La nascita dei blog è stata quindi una rivoluzione tecnologica, certo, ma anche storica.
Beppe Grillo, ha sfruttato la popolarità del suo per creare e promuovere un partito politico e Chiara Ferragni con The Blonde Salad ha raggiunto lo stardom mondiale, raccontando la sua vita privata ed il suo amore per il fashion.
Grazie ai blog, per la prima volta, sono stati gli individui – e non i media – a dominare la narrativa online. I giornali credevano ancora quasi esclusivamente nella carta stampata, trascurando l’importanza del digitale, lasciando così un vuoto che i blogger hanno saputo colmare fino a diventare, in alcuni casi, loro competitor.

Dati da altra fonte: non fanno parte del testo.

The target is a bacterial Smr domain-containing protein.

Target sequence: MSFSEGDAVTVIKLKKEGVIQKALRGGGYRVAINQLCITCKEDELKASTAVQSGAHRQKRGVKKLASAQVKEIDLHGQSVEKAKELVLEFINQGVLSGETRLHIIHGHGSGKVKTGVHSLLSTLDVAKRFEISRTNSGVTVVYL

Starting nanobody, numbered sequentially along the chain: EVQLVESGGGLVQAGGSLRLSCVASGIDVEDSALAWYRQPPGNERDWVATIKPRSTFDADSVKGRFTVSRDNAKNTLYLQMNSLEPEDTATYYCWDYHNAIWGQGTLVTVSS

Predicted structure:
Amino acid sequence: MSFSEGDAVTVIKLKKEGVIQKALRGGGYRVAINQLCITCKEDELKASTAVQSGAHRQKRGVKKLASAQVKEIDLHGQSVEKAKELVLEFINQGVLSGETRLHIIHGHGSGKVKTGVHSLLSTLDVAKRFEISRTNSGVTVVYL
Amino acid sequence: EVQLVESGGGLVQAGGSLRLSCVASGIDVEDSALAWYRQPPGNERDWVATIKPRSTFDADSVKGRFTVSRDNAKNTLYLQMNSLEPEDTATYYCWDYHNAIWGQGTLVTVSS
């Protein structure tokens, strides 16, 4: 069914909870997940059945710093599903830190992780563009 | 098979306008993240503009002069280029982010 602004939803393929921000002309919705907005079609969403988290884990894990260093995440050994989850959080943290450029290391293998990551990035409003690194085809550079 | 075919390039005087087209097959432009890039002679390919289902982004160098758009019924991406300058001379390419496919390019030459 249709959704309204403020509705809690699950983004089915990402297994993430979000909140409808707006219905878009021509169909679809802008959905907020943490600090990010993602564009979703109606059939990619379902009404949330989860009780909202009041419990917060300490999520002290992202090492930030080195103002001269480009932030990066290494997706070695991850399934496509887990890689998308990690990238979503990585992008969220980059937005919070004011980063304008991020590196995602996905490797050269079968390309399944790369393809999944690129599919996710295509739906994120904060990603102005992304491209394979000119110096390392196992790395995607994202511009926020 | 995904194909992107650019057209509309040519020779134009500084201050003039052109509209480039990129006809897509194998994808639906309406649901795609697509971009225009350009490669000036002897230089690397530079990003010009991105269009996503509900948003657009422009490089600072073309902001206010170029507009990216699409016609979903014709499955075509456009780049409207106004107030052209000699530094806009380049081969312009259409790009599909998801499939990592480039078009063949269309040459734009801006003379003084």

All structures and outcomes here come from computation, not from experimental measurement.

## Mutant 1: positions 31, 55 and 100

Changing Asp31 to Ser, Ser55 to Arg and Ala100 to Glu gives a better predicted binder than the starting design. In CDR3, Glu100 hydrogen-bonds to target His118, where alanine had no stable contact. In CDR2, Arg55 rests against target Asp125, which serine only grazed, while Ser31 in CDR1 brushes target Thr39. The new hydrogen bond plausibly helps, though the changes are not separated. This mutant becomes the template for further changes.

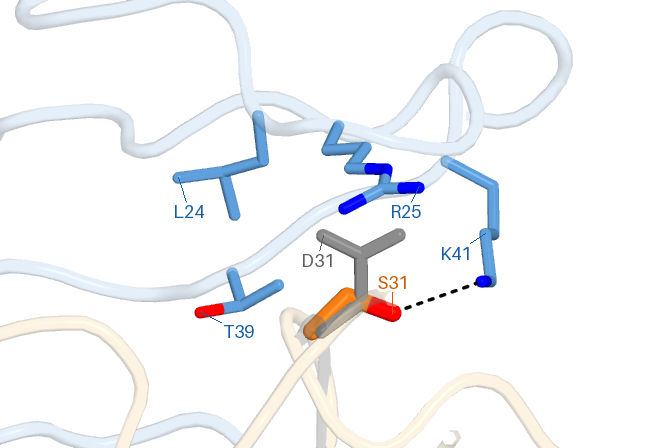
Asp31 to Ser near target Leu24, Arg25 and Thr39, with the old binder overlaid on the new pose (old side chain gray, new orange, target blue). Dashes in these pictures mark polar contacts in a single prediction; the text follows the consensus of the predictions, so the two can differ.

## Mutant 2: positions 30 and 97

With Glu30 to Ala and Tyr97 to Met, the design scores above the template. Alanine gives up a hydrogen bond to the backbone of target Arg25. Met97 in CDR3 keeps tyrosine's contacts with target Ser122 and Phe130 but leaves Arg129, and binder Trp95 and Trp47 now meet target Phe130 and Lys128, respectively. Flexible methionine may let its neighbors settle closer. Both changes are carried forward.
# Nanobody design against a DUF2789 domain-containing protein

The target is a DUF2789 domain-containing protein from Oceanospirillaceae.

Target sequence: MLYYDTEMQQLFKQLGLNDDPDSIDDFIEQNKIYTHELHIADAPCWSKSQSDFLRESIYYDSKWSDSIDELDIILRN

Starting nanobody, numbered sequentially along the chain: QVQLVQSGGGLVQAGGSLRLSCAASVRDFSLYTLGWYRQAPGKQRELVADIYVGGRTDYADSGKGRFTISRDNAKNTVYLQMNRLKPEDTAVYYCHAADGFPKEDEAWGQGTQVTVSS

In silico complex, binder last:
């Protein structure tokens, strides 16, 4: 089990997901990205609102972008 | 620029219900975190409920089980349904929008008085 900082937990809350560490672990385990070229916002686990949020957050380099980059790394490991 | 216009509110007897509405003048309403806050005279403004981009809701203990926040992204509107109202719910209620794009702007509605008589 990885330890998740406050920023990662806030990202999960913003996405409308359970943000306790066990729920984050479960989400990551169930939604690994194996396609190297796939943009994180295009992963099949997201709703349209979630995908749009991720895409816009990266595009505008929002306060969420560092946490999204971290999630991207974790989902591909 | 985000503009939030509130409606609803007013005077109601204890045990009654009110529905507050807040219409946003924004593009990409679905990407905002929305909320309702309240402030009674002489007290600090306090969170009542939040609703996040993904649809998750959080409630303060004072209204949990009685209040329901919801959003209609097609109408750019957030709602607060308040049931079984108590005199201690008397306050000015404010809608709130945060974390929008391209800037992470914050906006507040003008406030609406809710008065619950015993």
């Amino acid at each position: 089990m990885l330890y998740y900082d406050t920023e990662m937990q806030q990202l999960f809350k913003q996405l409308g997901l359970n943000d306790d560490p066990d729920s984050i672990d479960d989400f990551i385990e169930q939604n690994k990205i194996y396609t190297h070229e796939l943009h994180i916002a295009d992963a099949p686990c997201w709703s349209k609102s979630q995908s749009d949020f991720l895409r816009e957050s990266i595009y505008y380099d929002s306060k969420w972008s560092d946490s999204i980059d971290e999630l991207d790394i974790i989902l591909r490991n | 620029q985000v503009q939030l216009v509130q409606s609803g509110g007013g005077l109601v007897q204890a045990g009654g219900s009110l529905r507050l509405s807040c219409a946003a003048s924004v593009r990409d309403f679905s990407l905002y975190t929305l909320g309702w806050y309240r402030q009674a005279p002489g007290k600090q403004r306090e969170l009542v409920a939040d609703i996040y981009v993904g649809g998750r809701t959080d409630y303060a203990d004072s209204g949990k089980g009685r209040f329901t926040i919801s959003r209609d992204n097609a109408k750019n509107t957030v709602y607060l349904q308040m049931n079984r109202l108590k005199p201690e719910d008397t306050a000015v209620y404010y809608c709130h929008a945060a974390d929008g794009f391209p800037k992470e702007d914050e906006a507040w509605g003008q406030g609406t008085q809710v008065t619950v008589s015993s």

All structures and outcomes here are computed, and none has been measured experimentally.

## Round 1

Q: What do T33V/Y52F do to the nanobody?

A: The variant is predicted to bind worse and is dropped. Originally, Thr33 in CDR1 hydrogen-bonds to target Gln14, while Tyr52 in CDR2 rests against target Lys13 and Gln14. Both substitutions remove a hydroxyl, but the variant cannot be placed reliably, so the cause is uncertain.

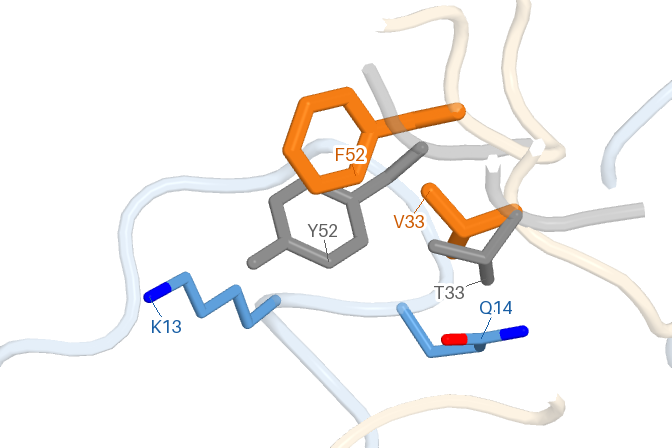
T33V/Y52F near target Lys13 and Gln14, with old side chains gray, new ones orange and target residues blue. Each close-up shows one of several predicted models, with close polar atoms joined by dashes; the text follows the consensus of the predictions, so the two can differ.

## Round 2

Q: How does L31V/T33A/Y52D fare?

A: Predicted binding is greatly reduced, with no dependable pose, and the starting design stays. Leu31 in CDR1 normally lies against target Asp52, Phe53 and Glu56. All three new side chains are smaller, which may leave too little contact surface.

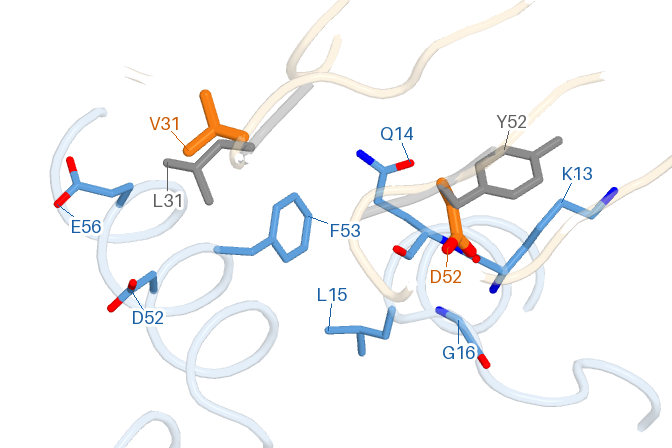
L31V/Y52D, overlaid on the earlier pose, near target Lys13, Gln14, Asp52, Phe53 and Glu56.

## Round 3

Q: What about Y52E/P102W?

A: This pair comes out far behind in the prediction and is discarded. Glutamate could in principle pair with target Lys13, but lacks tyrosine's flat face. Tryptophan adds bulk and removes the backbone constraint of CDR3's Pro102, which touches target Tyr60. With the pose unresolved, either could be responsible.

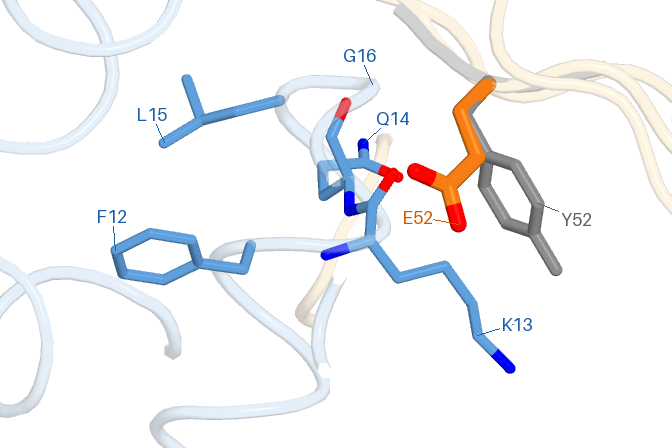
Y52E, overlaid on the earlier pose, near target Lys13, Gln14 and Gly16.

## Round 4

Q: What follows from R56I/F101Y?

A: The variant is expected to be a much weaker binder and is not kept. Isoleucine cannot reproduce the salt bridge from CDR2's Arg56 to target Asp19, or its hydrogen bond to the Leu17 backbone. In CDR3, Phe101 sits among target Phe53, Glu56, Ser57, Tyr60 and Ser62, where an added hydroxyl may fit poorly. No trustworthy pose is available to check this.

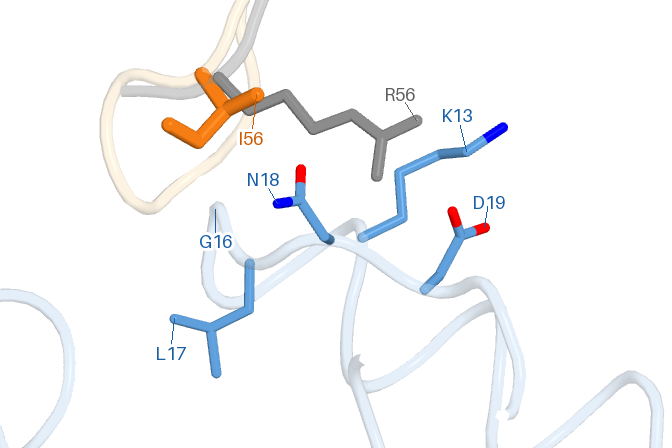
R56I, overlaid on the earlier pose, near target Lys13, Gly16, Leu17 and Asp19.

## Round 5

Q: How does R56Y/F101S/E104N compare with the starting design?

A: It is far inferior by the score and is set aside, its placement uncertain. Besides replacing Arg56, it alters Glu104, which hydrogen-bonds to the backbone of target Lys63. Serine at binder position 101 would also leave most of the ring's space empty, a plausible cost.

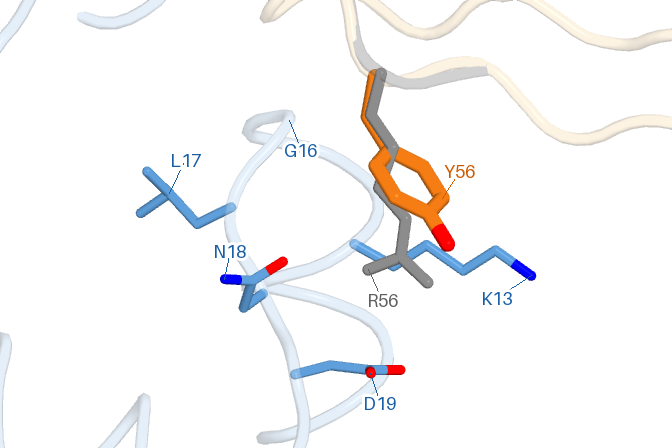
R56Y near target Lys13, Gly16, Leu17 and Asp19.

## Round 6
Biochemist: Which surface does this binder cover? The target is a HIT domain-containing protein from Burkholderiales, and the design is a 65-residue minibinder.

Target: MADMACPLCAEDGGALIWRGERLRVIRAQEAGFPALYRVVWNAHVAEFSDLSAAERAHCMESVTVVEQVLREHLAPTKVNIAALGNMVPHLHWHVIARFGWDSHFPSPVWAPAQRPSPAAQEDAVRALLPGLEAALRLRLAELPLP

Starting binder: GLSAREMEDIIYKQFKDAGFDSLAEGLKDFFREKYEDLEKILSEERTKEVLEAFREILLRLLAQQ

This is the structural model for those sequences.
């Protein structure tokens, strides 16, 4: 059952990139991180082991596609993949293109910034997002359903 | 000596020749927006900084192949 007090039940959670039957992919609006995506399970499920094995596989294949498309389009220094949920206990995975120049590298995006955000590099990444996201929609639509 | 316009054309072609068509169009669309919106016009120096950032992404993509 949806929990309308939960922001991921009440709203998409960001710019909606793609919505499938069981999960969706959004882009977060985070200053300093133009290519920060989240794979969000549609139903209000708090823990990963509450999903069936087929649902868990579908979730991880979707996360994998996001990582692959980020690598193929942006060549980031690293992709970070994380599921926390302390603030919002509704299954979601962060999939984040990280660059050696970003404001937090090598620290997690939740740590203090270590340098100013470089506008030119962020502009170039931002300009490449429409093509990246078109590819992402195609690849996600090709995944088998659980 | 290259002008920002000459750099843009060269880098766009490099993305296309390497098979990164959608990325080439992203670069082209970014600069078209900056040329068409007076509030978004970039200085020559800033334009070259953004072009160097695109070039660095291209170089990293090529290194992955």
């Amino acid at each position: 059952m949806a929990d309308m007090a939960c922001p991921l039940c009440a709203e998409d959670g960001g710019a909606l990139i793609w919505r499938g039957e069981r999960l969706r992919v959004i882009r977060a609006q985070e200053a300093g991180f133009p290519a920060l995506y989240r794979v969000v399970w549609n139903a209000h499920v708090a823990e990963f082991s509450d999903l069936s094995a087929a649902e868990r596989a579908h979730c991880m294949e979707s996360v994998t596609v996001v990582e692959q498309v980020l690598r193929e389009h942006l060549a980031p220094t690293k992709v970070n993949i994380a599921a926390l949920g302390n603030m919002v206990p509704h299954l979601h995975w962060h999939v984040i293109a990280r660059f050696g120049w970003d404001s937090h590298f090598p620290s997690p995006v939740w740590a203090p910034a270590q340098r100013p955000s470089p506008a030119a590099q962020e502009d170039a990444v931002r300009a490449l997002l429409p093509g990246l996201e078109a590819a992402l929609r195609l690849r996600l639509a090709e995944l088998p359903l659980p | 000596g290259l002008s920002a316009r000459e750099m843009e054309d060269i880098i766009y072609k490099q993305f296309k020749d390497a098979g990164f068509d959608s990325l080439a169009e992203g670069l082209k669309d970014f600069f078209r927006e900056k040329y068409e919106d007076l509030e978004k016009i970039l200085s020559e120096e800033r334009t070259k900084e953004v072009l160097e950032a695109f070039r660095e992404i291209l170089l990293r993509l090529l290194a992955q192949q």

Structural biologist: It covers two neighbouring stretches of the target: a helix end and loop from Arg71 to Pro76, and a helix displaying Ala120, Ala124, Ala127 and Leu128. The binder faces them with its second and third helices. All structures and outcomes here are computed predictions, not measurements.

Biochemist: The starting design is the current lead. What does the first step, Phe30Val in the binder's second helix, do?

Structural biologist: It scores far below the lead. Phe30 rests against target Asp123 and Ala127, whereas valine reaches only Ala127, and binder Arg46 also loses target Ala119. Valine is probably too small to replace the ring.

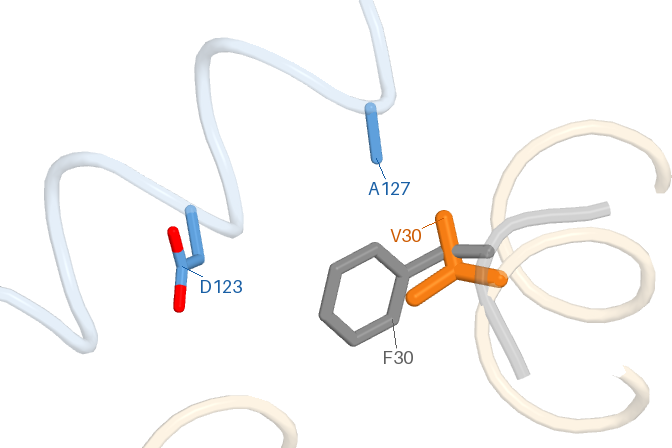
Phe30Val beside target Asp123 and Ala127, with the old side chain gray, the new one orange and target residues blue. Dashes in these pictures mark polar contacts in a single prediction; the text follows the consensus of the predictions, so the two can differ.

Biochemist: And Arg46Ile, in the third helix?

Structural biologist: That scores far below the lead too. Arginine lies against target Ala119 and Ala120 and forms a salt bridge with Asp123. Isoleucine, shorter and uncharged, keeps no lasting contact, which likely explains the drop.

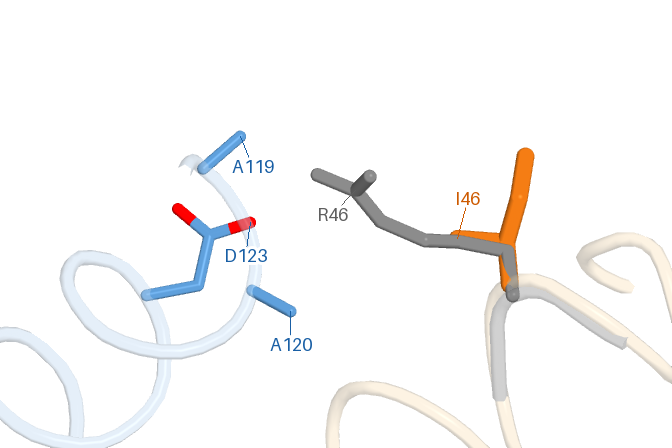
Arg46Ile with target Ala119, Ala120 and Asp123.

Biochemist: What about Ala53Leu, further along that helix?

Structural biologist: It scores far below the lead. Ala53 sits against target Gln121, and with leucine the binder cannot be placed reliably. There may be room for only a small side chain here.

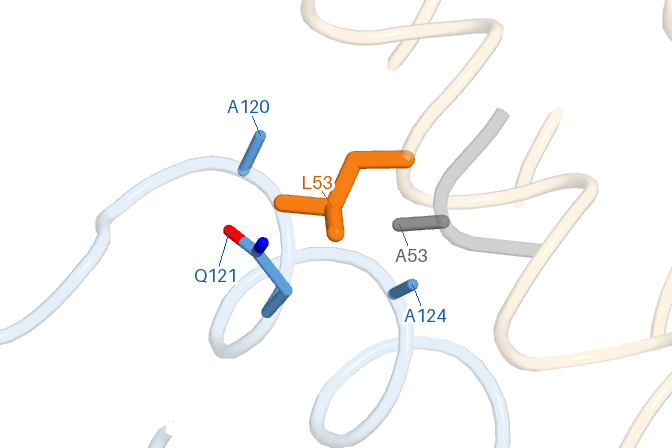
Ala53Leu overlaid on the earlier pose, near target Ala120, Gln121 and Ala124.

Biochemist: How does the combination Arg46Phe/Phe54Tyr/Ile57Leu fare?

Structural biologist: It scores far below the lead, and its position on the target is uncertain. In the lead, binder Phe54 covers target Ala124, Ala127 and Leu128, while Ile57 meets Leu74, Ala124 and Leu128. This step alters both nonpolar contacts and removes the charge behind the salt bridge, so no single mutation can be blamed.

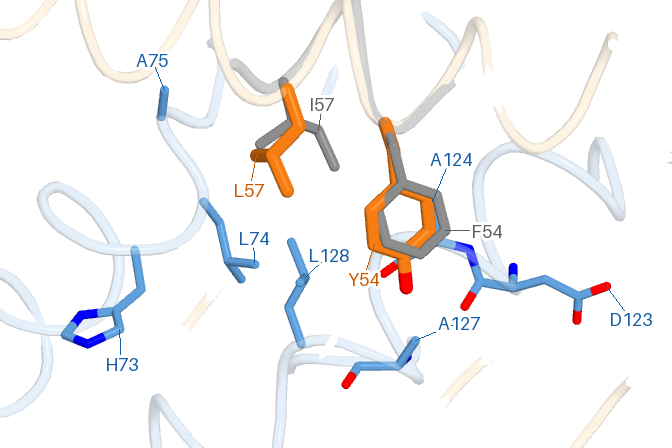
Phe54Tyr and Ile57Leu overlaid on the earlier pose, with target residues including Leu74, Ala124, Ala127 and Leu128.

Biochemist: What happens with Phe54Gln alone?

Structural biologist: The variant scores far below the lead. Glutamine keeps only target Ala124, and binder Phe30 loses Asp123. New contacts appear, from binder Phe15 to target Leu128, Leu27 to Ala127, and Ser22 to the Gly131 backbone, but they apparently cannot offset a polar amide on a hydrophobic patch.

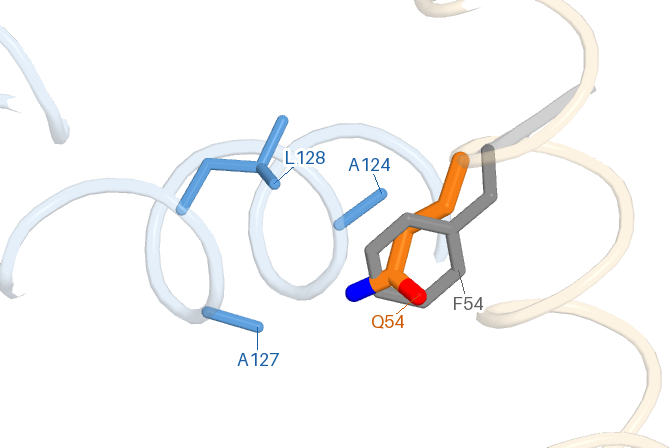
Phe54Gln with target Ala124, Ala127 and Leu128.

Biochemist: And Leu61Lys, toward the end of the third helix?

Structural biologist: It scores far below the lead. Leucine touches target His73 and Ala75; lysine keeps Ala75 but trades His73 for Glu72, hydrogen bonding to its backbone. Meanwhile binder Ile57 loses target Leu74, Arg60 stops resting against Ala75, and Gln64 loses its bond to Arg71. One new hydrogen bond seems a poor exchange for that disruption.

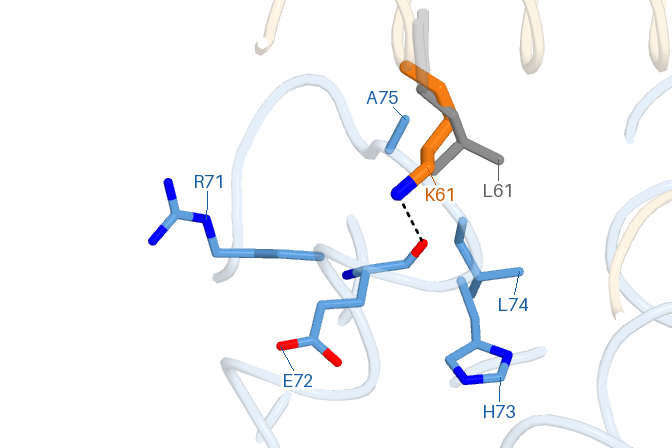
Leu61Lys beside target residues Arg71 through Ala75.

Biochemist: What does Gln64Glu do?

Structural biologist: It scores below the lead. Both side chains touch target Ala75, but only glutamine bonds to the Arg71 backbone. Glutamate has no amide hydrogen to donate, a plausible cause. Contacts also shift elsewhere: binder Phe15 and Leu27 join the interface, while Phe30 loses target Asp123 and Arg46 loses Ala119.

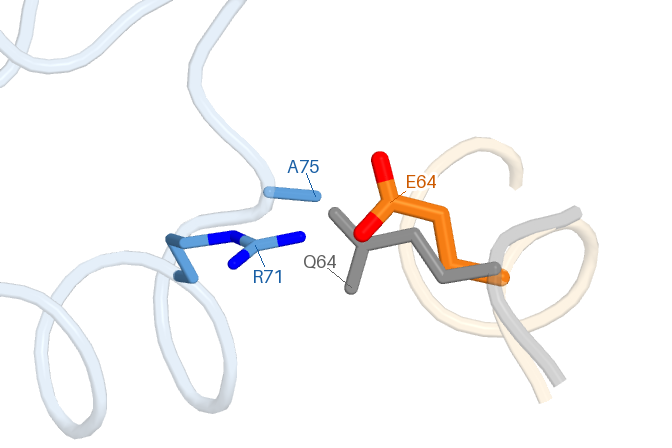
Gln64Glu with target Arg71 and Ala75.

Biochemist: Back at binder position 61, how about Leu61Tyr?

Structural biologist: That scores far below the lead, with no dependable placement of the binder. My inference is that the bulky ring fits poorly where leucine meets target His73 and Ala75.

Arriviamo ai giorni nostri.
I social network e Youtube ne hanno ridotto sensibilmente la visibilità, e la figura del blogger viene quasi spazzata via da quella dell’influencer o creator.
Almeno fino al 2017, anno di nascita di Substack.
Volendo semplificare più possibile: Substack è una piattaforma che consente a tutti di pubblicare una newsletter ed inviarla ai propri iscritti. Soluzioni come Tinyletter (che chiuderà per sempre a Febbraio), Mailchimp o molte altre fanno lo stesso ma con una differenza sostanziale: Substack è stata la prima ad aver dato la possibilità agli autori di farsi pagare per i loro contenuti, fornendo loro il pieno controllo sull’elenco di iscritti e molti strumenti fino ad allora riservati solo a giornalisti e organi di stampa.
Le pubblicazioni più famose presenti su Substack riguardano politica, tecnologia, economia, cultura, musica e cinema ma vanno forte anche letteratura, gaming, viaggi e fumetti. Il resto degli argomenti trattati è molto frammentato e non troveremo una tale distribuzione in nessun quotidiano, programma radiofonico o televisivo, ma proprio questa frammentazione è la sua forza. Anche perché quelli che scrivono non sono giornalisti o scrittori, o almeno non tutti.
La maggior parte di chi pubblica su Substack è un autore non professionista che non si guadagna la pagnotta scrivendo. Alcuni pochi eletti invece vivono (e bene) della propria newsletter. Una buona percentuale di questi sono professionisti che vogliono integrare il proprio reddito, promuoversi con essa o sfruttare un canale alternativo con cui raccontare cose che sui media tradizionali non possono o non vogliono pubblicare.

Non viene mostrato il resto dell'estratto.